Otra perspectiva ineludible al pensar en clave de joropo es su asociación a la geografía como lugar Antropológico, es decir, el lugar que identifica, relaciona, que otorga sentido de pertenencia e histórica y genera identidad. Leamos a esta maestra del joropo.

“Mi nombre es Mireya del Carmen Rojas, apureña, barinesa de corazón. Instructora de joropo del Instituto Autónomo de Cultura del Estado Barinas, donde voy a cumplir 20 años de Instructora. Mi recuerdo más lejano es cuando viajaba a Guasdualito, yo tenía familiares allá y nos íbamos todos en Semana Santa. Llegábamos el miércoles y desde que llegábamos era a bailar, era una parranda, buscaban los músicos y en el patio bailábamos, se regaba el patio con agua y a bailar, eso era toda la noche. Ese otro día era matar un cochino o una ternera porque seguía la parranda en la noche otra vez, durante el día no bailábamos porque era en el patio y era una casa muy pequeña pero el patio grandísimo. Esos son mis recuerdos lejanos, de esa tía que vivía de Guasdualito a dos horas hacia adentro, en el propio campo. Cuando nosotros llegábamos se corría la voz “llegaron las hermanas de Julia, vayan porque allá lo que hay es una parranda de 3 días”;  y era verdad, yo me acostaba y escuchaba la Bandola o el Arpa clarito y no podía seguir durmiendo, tenía que pararme a seguir bailando, amanecía bailando, dormía durante el día, si nos dejaban dormir porque siempre era bochinche, le cortaban los colgaderos a uno si se acostaba, imagínate era la familia, esa era mi familia, eso era por allá en el año 1982”. Mireya del Carmen Rojas (2018)  

El joropo visto así se convierte en lenguaje metafórico que demanda un espacio de realización, de pertenencia, de identidades a través de unos sujetos antropológicos colectivos, llamados también generaciones.

Las generaciones  se disputan a lo interno de las estructuras sociales, la legitimidad cultural de la manifestación. Vamos a recrear esa disputa generacional a lo interno del joropo, leamos al maestro Antonio Ramos. 

“...En el futuro el joropo espero que siga siendo como antes porque no tenemos que cambiarle es nada, cambiar algo de nuestro joropo es traicionarnos a nosotros mismos. Mi joropo para mi es algo muy querido, muy estimado, muy personal de nosotros y lo tenemos que mantener y enseñarlo como debe ser, no cambiarle, si nos piden un baile de joropo criollo sabemos lo que es un joropo criollo, ahora si puede aprender a dibujar otro joropo, hacer pasos que algún otro lo hizo pero cuando nos pidan un joropo criollo que sepamos qué es un joropo criollo…”

 Frente a esta postura está la de quienes versionan desde su condición de nueva generación de bailadores, esta disputa. Kevin Duran nos puede recrear lo dicho.
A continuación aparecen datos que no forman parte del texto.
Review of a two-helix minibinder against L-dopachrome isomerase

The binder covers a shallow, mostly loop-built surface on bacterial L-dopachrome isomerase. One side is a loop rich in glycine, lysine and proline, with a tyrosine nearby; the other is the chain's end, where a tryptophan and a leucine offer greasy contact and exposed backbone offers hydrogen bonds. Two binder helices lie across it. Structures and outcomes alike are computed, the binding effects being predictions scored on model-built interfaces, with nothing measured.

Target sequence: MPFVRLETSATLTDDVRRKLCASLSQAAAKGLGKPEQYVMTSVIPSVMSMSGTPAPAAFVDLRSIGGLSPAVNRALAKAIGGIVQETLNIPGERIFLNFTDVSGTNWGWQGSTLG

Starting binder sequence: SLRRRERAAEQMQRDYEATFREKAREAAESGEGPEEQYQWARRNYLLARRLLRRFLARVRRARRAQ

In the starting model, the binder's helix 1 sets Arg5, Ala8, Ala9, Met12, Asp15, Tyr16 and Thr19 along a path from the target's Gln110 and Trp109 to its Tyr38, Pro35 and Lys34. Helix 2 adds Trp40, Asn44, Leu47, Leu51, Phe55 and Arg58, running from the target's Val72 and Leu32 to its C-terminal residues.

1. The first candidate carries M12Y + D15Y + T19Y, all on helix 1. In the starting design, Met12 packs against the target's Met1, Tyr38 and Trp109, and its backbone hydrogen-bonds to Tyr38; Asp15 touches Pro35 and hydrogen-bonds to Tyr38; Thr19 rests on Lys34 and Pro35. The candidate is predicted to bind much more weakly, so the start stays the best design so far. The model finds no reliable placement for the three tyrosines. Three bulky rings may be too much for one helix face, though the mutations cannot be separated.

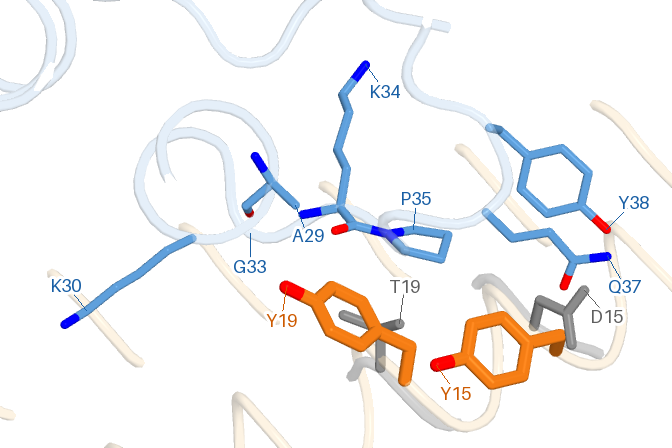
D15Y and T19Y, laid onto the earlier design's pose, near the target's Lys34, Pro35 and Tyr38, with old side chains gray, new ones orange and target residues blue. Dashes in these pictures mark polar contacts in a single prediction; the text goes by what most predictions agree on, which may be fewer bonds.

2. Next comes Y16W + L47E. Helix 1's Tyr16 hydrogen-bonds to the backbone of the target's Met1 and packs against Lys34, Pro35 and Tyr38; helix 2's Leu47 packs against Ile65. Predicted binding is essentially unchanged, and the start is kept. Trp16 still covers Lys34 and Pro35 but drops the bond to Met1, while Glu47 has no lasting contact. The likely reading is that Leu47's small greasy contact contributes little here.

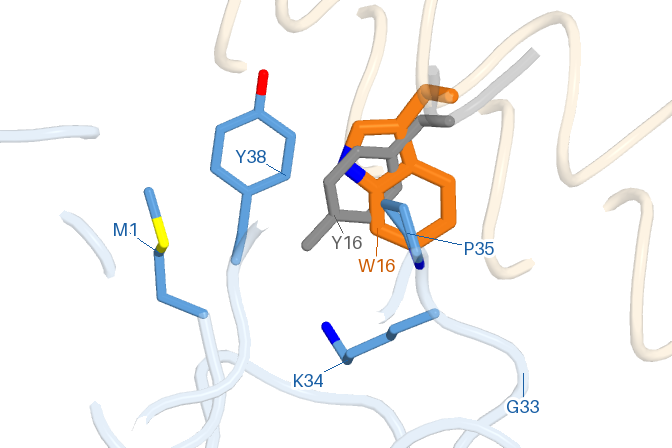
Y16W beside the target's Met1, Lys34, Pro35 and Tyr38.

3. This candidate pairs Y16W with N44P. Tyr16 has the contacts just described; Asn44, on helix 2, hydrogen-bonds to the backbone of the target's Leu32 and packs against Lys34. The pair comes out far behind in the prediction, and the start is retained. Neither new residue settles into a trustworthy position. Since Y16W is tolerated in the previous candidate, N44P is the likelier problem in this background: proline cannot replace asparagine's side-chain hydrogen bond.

 El futuro del joropo, realmente lo veo difícil… hay abuelitos, por decirlo así,  que son criollos y que vienen de la sabana, que todavía no quieren aceptar que hay jóvenes que quieren evolucionar, que quieren superarse, que quieren, aparte de bailar el joropo criollo, como ellos dicen, también quieren bailar lo académico, porque eso es parte de nosotros los jóvenes que queremos innovar…entonces a veces hay controversia con ellos porque ellos no aceptan que hay un joropo moderno. Así como… hay una bandola criolla y una bandola moderna, también hay un joropo criollo y uno moderno y eso se respeta…” 

Desde esta diversidad de connotaciones es importante abordar  el joropo como hecho geográfico, como hecho generacional  y como hecho musical tomando como contexto el joropo emergido y presente en los llanos occidentales venezolanos.

 

Yarisma Unda. Socióloga. Msc. Etnología y Etnohistoria. Profesora de la Universidad Ezequiel Zamora. Autora de títulos referidos a la cultura y temas de la Antropología del Sur.